Most of Tuesday's meeting was spent talking about how to open up Bayonne's waterfront to the public. Even though Bayonne has been a peninsula for over a century, a large amount of its waterfront has not been accessible to the public because and industrial and military installations.
Bayonne Mayor Joseph Doria said Tuesday that he personally has two goals when it comes to the waterfront walkway. The first is to make his waterfront accessible. "One of the frustrations of the residents of Bayonne is that for too long they have not had adequate access to New York Harbor," said Doria. He also said that it is important that county and city officials work together to make sure that the walkway is a viable and uniform throughout the county. "We must work in cooperative effort so that we have the type of walkway that all of the residents of Hudson County can use," he said.
At the meeting, two major projects in Bayonne were discussed. The first was the redevelopment of the former Military Ocean Terminal (MOTBY) into The Peninsula at Bayonne Harbor, a 430-acre manmade peninsula that will be transformed from a military facility into as mixed-use community with housings, commercial and recreational facilities.
According to Nicholas Chiaravalloti of the Bayonne Local Redevelopment Authority, 40 to 50 acres of the site will be passive or active open space. That includes a waterfront walkway that is fully accessible to the public.

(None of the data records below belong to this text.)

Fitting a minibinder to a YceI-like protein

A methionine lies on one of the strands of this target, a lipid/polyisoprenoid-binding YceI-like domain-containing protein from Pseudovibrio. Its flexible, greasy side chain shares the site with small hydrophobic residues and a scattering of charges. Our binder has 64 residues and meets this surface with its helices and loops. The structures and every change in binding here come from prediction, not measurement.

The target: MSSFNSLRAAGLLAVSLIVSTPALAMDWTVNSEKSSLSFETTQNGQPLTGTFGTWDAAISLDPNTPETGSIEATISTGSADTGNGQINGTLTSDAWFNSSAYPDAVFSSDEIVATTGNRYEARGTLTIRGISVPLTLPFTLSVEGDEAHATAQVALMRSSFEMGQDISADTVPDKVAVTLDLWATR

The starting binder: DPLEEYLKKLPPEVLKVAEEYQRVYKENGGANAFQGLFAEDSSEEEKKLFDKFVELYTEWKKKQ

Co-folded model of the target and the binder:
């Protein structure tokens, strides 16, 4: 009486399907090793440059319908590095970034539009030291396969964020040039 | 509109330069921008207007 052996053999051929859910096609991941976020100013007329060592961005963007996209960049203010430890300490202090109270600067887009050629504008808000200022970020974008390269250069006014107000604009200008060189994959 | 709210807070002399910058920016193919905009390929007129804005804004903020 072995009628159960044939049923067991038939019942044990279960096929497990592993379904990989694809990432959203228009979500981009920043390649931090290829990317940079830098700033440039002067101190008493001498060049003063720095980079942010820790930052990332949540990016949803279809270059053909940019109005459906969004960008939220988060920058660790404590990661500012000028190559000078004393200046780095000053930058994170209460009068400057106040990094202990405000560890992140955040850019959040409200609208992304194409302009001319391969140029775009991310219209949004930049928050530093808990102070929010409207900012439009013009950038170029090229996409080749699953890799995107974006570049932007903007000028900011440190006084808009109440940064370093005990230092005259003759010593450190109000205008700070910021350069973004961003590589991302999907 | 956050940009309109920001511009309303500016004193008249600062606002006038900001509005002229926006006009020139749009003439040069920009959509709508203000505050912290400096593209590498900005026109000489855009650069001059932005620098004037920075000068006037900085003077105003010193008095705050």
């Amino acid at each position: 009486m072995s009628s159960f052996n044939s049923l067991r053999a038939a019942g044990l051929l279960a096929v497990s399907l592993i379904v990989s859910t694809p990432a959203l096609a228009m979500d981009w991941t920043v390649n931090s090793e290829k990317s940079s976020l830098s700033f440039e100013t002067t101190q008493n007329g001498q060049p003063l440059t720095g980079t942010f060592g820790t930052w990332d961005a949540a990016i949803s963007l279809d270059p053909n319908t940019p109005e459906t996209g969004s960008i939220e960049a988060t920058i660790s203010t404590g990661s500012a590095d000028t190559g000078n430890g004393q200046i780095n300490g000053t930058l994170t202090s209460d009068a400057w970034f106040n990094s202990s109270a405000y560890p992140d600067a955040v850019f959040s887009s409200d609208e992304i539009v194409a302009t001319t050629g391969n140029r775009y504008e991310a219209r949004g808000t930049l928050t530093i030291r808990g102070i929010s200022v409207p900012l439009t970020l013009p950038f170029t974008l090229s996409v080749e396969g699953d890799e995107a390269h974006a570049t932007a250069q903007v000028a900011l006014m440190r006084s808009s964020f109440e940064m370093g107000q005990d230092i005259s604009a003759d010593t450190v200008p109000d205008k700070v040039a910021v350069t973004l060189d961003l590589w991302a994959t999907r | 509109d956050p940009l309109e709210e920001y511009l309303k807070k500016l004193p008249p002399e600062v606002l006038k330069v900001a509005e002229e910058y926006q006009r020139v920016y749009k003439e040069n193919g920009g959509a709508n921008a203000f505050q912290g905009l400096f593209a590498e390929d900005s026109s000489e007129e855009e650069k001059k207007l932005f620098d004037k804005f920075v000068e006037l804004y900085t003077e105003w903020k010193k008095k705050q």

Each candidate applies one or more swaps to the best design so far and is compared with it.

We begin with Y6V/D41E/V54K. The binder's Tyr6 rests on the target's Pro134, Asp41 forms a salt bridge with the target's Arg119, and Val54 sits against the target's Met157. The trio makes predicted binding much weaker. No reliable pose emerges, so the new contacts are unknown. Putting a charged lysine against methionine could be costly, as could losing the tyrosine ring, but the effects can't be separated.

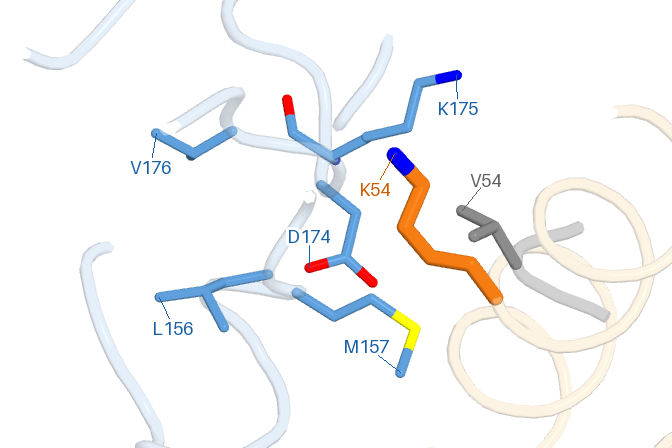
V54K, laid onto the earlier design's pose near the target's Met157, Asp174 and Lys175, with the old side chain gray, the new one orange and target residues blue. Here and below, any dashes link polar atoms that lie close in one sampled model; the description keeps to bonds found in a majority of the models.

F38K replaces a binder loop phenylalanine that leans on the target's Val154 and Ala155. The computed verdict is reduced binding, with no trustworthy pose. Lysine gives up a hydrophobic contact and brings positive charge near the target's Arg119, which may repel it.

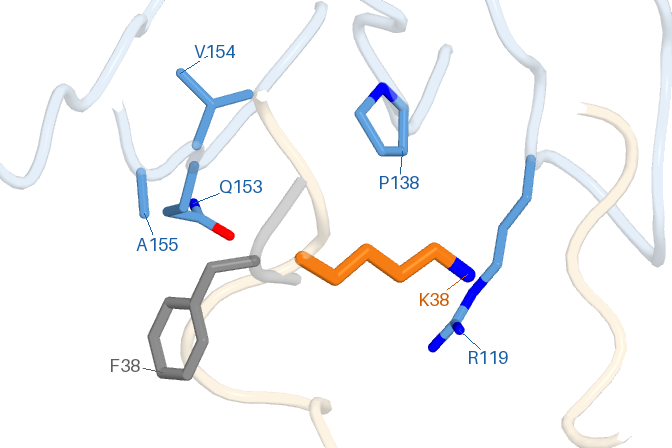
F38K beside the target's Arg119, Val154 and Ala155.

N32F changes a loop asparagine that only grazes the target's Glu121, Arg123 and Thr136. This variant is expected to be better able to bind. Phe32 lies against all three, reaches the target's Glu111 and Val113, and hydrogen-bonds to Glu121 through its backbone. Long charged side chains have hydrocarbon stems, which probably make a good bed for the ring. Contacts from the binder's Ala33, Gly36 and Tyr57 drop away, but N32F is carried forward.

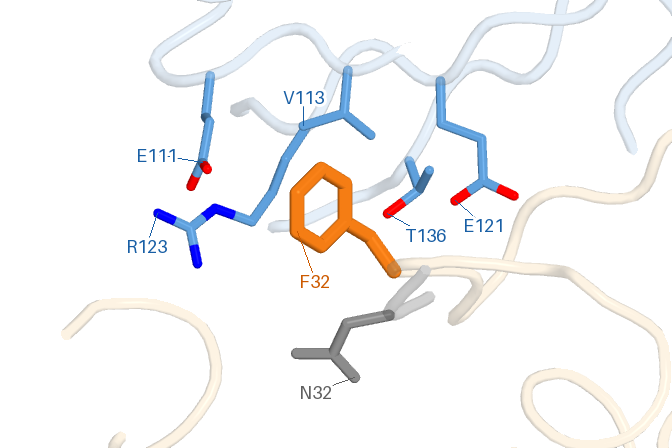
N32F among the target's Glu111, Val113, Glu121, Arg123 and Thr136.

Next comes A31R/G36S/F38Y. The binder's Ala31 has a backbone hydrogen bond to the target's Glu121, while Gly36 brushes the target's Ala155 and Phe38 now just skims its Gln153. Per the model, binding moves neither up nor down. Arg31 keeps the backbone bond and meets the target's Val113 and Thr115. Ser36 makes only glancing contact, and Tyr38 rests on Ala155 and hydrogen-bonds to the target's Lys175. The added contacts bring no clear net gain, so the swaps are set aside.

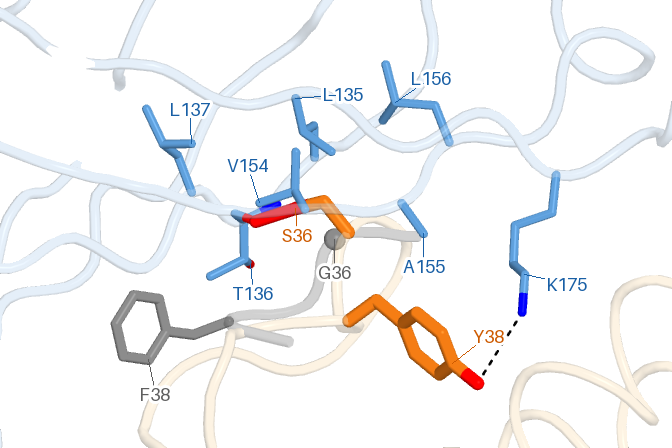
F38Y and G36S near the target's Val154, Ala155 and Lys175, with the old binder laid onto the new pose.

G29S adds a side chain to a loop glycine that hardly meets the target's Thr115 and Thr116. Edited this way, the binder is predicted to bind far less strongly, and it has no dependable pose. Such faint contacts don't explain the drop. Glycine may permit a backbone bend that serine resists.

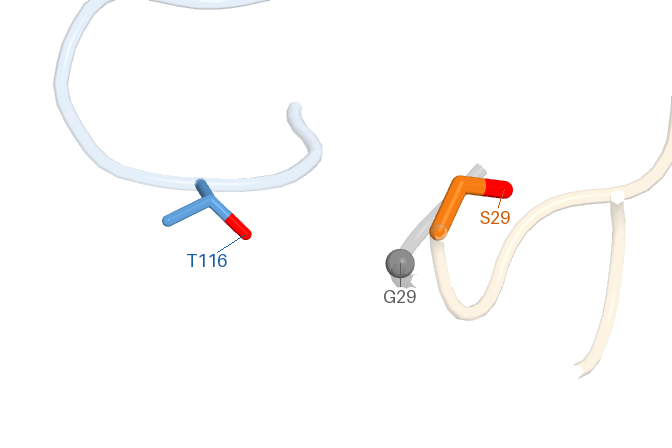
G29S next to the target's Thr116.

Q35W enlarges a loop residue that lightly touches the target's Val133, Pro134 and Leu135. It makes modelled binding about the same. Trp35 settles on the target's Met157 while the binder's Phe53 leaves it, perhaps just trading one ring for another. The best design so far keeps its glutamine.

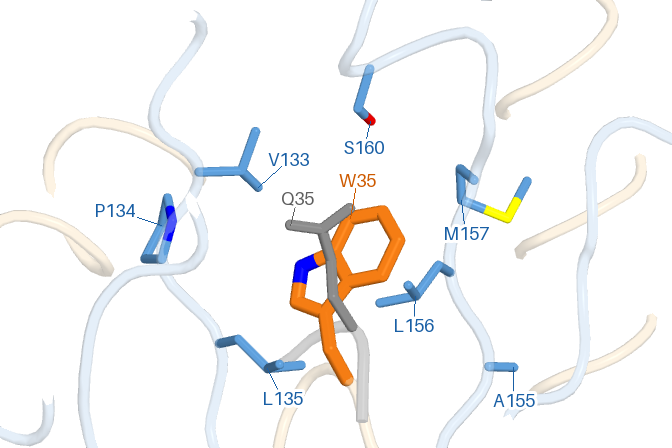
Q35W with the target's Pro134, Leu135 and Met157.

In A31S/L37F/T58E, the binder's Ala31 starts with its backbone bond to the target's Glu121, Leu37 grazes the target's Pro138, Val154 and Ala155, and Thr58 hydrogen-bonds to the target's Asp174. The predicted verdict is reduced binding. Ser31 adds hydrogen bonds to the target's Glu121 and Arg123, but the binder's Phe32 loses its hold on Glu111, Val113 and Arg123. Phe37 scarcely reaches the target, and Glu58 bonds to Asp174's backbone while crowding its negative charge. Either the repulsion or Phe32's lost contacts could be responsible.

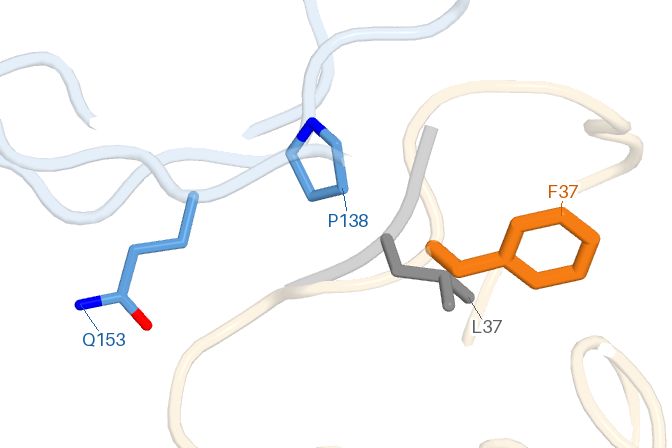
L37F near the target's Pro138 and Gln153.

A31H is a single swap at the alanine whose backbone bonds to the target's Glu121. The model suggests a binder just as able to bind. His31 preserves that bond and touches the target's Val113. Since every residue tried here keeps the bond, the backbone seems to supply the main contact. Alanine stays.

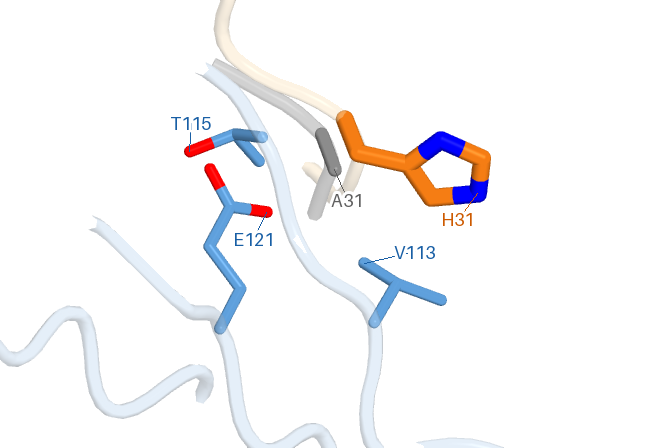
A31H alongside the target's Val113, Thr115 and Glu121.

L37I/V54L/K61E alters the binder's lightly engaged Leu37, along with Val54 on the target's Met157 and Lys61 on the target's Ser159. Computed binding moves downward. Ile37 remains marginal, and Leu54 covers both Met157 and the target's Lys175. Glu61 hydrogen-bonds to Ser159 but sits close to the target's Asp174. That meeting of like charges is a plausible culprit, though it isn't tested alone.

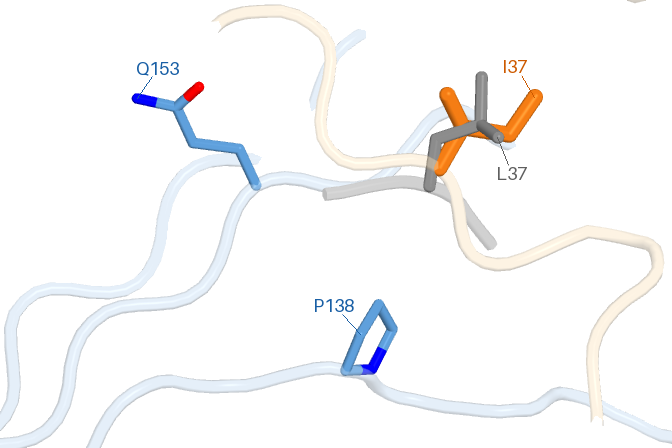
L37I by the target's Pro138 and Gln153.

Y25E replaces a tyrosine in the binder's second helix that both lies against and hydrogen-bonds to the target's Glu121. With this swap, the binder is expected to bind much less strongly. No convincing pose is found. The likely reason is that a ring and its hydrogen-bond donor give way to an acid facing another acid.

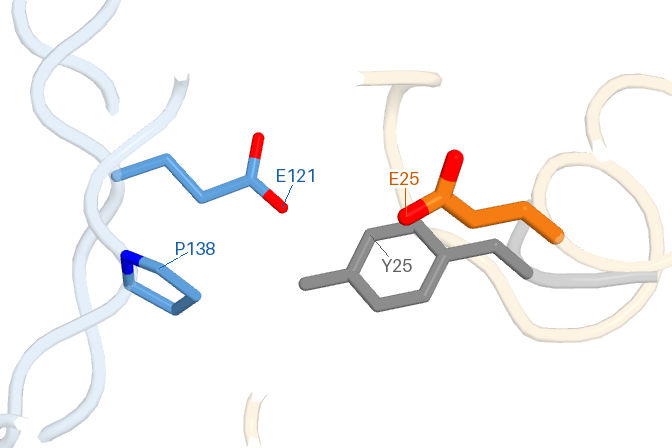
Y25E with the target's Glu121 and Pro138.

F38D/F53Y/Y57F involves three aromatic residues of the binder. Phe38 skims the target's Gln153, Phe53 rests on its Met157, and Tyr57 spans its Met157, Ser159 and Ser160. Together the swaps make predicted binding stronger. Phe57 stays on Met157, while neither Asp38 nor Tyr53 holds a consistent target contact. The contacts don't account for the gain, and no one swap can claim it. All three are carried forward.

Chiaravalloti added that while approved, the project is still very much in the "embryo" stage and will take 10 to 15 years to complete.
The second project that was discussed was the development of 470 acres of former industrial land south of MOTBY. The land is being developed by OENJ Cherokee and will house a golf course. According to Leslie Mesnick of OENJ Cherokee, the golf course will be completed by 2004 and will have 7,000-foot walkway that will be fully publicly accessible.